Lavscam and Trudeau’s speech

Yesterday Trudeau spoke on the allegations by Judy Wilson-Reyboud.  Rather than helping, he did exactly what one should not do when something like this happens.  Instead of accepting responsibility and promising it won’t happen again, he just makes excuses.  This comes across as someone who is arrogant and out of touch.  People don’t expect politicians to be perfect and understand politicians sometimes make mistakes, but they expect them to show humility.  I remember in 2003 when Gordon Campbell was busted for drunk driving in Hawaii.  This was an actual criminal offence so in many ways more serious and could have been a career ender.  Instead of denying it or making excuses, he fessed up admitted it was a mistake and promised not to do it again.  As a result his approval rating actually went up and in the subsequent election this was never once raised during the campaign.  That is the proper way to handle such thing.

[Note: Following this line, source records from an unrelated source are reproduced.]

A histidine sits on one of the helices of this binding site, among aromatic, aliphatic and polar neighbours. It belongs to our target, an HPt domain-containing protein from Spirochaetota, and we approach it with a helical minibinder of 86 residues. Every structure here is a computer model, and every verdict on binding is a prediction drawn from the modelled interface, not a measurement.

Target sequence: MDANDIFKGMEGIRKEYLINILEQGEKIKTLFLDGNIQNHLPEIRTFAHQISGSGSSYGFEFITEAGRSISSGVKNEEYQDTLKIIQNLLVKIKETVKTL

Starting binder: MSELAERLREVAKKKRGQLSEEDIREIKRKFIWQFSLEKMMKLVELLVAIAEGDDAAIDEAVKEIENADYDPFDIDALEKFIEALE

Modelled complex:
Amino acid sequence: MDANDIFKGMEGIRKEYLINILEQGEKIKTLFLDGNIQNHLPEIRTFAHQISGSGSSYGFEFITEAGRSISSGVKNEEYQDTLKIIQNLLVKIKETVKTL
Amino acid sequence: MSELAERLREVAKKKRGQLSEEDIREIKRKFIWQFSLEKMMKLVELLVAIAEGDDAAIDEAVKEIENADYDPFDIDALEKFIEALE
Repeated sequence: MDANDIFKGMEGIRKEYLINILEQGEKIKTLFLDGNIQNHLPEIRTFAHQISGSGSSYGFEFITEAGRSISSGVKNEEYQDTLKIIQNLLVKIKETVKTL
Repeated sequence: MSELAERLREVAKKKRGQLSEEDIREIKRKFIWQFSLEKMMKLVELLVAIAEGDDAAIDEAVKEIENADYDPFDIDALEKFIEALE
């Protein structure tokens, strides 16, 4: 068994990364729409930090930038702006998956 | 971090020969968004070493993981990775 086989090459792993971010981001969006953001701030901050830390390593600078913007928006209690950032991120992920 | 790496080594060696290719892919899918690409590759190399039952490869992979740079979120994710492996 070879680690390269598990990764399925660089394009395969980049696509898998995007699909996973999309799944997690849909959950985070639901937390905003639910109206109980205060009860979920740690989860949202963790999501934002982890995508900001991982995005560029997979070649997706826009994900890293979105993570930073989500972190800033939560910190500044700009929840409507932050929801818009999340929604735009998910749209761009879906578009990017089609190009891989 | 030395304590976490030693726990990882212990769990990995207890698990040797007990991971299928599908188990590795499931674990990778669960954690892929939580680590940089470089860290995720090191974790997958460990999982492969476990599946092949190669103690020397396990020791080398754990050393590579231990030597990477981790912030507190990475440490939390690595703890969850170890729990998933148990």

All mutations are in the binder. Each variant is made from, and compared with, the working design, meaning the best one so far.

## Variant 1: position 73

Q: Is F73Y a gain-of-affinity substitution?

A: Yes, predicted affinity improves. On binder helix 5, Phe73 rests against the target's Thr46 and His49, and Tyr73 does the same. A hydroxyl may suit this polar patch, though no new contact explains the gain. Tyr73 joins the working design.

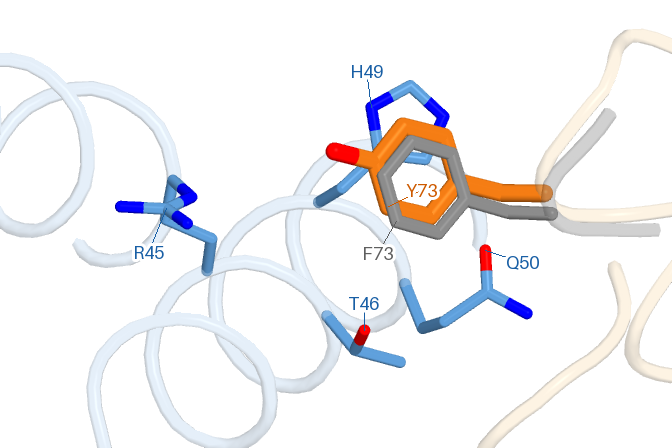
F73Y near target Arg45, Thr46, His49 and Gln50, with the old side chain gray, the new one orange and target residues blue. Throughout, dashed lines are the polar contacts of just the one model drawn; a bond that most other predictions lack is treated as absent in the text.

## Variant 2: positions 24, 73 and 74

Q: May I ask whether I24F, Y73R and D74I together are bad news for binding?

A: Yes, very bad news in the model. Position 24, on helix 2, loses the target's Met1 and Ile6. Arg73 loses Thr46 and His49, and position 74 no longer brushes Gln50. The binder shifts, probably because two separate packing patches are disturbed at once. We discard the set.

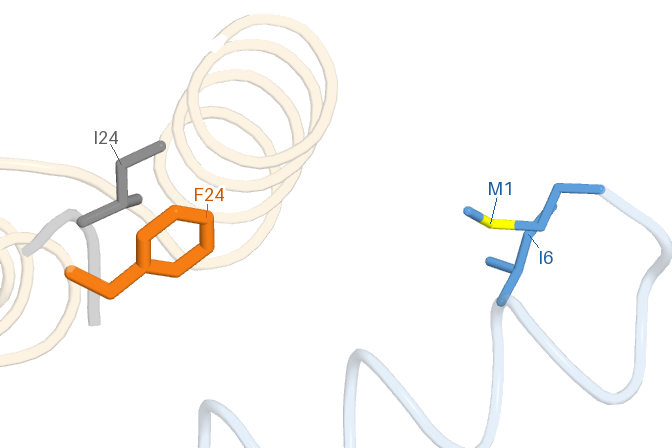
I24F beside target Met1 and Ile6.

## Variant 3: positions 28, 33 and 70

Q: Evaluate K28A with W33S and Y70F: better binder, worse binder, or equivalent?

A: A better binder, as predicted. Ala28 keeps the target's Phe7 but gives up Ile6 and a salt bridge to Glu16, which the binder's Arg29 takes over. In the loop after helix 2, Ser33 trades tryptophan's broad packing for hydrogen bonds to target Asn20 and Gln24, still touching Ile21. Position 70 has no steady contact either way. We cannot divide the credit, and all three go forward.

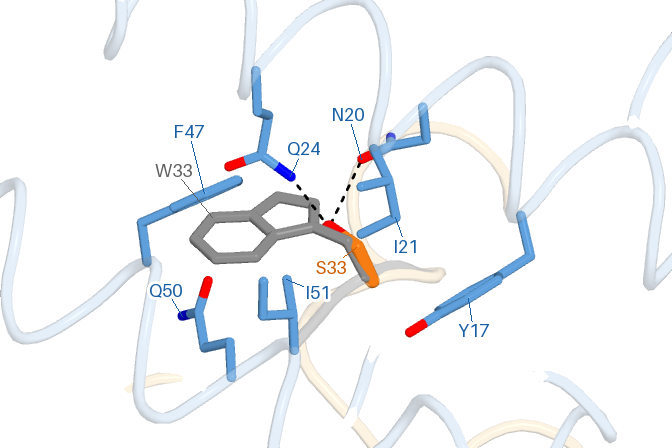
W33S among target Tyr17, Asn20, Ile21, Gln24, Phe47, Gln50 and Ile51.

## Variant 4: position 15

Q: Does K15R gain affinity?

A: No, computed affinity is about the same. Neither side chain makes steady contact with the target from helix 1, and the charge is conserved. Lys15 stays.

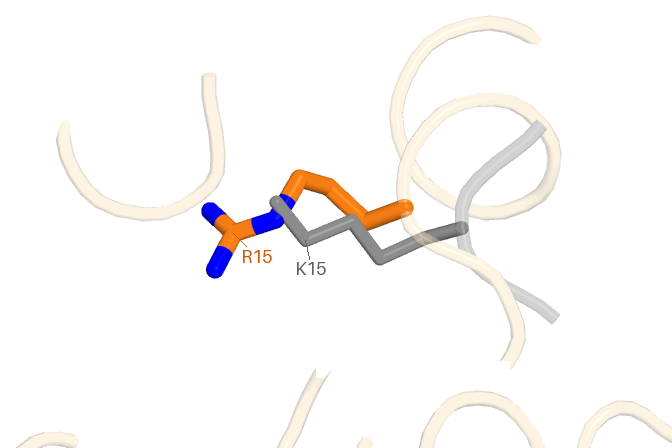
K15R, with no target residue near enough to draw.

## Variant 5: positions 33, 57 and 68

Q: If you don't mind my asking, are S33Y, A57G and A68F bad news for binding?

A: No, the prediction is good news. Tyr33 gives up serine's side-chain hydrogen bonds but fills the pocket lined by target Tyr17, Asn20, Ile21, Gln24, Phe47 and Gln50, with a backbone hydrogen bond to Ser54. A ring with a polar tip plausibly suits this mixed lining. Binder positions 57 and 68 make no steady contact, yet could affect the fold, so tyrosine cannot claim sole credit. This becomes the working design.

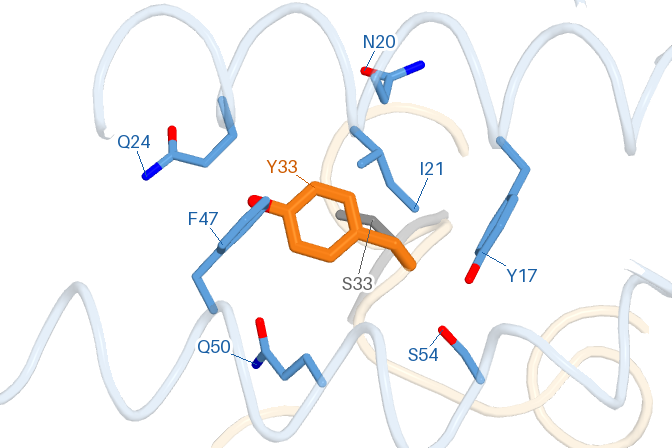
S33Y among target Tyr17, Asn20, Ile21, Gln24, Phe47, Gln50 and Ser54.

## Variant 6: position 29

As for what impact this will have on public opinion, it is tough to say and more importantly whatever short term impact may not necessarily play out in October.  It certainly doesn’t help Trudeau, but it is not necessarily fatal.  Other issues will come up and more importantly if it looks like the Tories have a good shot at winning, Scheer will come under increased scrutiny and if people decide he is more risky than Trudeau, many might plug their noses and vote for Trudeau.  Likewise even if it has no impact immediately, that doesn’t mean it won’t on election day as there is still more to this and more importantly if the opposition is able to tie it into some greater narrative of why Trudeau needs to be defeated it could be more damaging than initial polls suggest.   With increasing polarization, I don’t think you will see a massive swing.  After all while 10 point drops in one week are not unheard of, usually they only happen when a party has sky high numbers to begin with thus the drop is more of a correction.  This happened with Trudeau’s Aga Khan vacation in December 2016, Brad Wall’s austerity budget in spring 2017, and to Paul Martin when sponsorship scandal first came out in early 2004 (note he was at 50% before, fell to high 30s).  But Trudeau’s numbers are not sky high and so most Liberal voters now are hardcore as opposed to soft ones.  Still due to the way our first past the post system works, you don’t need a big swing in votes to inflict serious damage.  After all Trudeau only beat Harper by 7.6% yet got almost double the number of seats so even a small drop in support can cost a party a lot of seats.  This is off course both good and bad news for the government.  Good news in that they can still recover, bad news in that the damage could be quite bad at the polls if they don’t.